Я поднёс салфетку к глазам. Понять написанное можно было с трудом, и вряд ли ещё кто-нибудь, кроме меня, сумел бы разобрать каракули. Я и сам понимал скорее интуитивно:
«Дежа вю. Склейки эмуляций. Перепутанные квантовые состояния. Закон сохранения. Тёмное вещество — общее для всех эмуляций, поэтому в каждой эмуляции концентрация низка. Оценка — 1095 эмуляций. Конечная остановка перед антиинфляцией и коллапсом».
Каждое слово было понятно. Вместе — нет. То, что ощущение дежа вю становится катализатором перехода от одной эмуляции к другой, я и так понял. То, что тёмное вещество в эмуляциях отсутствовало — в двух точно, и, видимо, в этой тоже, — было, скорее всего, свойством компьютерного воссоздания реальностей.

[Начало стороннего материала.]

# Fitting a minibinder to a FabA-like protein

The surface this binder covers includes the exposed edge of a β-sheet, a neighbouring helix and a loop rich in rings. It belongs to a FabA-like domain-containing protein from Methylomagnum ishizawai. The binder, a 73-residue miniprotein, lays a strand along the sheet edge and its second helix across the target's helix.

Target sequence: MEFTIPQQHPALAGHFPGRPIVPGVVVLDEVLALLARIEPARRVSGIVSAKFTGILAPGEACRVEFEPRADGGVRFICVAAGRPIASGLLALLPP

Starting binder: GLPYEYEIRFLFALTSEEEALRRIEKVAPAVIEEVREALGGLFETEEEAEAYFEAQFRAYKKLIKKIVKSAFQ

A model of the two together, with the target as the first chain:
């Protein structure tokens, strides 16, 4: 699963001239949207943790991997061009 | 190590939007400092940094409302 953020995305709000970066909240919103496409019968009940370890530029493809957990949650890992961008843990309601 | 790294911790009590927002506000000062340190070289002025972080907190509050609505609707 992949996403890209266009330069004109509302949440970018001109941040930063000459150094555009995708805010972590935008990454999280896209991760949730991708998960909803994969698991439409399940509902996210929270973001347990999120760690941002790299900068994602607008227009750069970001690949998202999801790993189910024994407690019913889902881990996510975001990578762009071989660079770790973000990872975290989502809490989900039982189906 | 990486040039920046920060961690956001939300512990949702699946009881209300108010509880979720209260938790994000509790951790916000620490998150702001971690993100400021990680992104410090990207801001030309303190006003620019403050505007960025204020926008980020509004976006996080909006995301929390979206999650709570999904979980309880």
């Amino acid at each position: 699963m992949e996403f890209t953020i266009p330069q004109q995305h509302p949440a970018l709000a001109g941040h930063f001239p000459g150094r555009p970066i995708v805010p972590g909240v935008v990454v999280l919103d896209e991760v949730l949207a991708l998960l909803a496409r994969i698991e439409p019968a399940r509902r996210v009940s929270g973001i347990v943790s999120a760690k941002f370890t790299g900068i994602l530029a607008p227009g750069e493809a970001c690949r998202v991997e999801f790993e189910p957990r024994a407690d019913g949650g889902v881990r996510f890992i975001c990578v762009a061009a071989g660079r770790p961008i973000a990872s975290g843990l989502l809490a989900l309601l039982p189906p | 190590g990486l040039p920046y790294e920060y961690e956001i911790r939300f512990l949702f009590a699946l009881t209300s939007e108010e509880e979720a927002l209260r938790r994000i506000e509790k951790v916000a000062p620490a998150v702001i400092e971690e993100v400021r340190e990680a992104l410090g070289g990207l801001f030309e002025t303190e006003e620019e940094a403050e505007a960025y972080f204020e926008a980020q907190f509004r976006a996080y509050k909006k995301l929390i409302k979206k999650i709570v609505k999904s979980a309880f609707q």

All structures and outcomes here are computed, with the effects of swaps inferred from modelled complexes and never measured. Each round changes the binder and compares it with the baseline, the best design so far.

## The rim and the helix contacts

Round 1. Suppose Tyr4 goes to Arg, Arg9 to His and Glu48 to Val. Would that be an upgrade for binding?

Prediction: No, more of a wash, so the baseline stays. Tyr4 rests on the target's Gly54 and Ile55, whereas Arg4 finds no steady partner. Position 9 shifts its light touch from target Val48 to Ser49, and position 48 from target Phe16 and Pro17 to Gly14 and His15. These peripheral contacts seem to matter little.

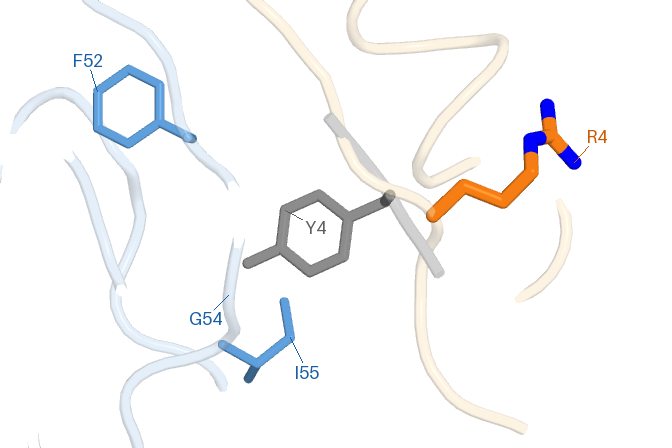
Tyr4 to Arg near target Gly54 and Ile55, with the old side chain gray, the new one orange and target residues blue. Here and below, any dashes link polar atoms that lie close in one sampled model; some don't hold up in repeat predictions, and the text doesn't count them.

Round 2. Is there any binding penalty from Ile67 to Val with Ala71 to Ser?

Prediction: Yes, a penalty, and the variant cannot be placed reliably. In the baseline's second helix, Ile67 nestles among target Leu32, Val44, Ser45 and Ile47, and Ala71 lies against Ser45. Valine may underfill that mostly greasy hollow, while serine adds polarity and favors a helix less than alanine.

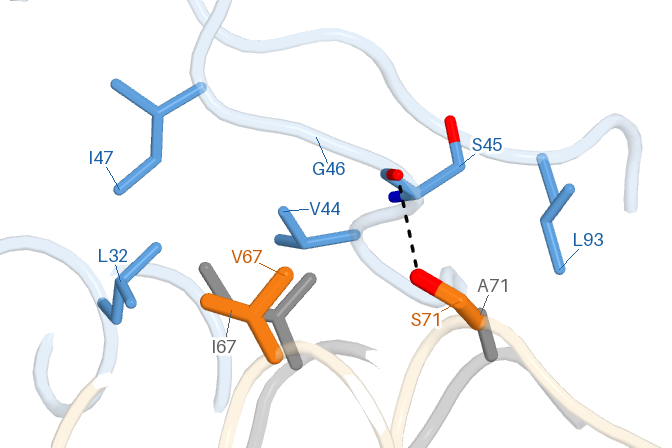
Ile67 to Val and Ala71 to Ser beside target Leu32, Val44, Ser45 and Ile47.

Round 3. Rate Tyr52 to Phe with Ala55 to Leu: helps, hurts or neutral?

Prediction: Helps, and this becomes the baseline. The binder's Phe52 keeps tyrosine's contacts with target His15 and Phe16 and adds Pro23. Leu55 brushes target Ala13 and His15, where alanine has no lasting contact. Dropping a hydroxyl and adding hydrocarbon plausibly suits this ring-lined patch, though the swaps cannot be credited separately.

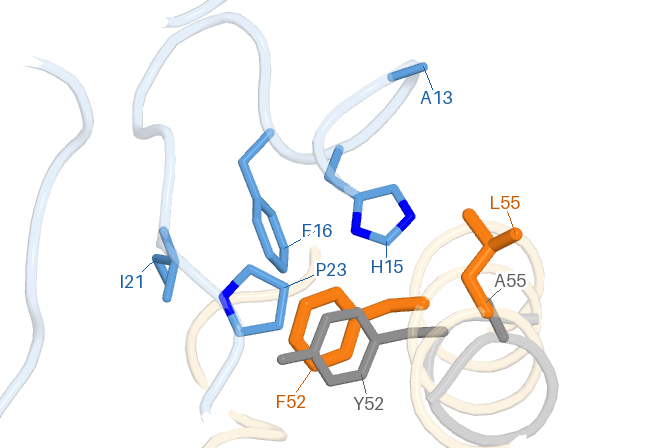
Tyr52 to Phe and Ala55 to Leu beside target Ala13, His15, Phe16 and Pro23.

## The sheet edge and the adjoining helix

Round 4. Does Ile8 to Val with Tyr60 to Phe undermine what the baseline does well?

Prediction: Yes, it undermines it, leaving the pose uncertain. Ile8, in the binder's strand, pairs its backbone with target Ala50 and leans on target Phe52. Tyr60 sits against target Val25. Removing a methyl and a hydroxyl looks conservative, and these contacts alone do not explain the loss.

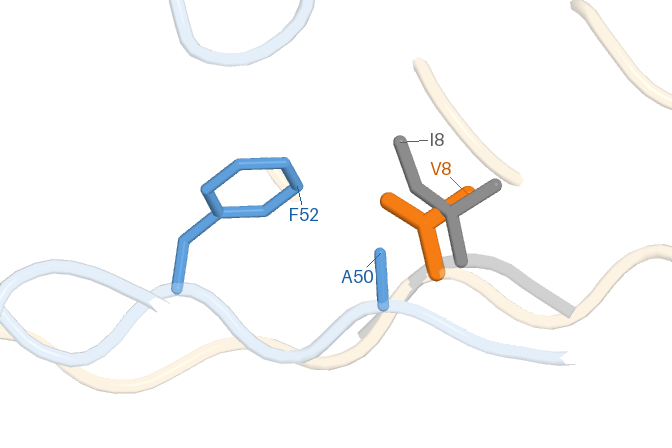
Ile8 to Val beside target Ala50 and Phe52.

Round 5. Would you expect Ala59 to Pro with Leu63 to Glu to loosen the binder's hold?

Стоп. Всё-таки я плохо соображал после приступа. Тёмное вещество не отсутствовало напрочь. В каждой эмуляции его было так мало, что ни Цвикки, ни те астрофизики, кто после него исследовал скопления галактик, не обнаружили «лишних» масс, невидимых в телескопы.
Десять в девяносто пятой степени. Число реально существующих эмуляций. Девяносто пять нулей после единицы. Невероятно огромное число. Непредставимо огромное. Но было в нём что-то знакомое…
Да! Число частиц в каждой из вселенных, возникших в грозди миров после Большого взрыва. В «Многоликом мироздании» Андрея Линде, книге, которую я читал, когда уже не работал в университете и потому был не очень внимателен… Там это число было. Число частиц в каждой вселенной. Число эмуляций после окончания эволюции мироздания. Совпадение огромных чисел не могло быть случайным. Следовательно…
Ответ от меня ускользал. Я знал его. Знал, что знаю. Знал, что вспомню, пойму, и тогда…
Сделаю то, что является моим предназначением в этой и других эмуляциях.
Моё предназначение, подумал я, быть с Ирой. Прожить с ней жизнь. Да, подумал я, только это не предназначение. Не цель, а средство.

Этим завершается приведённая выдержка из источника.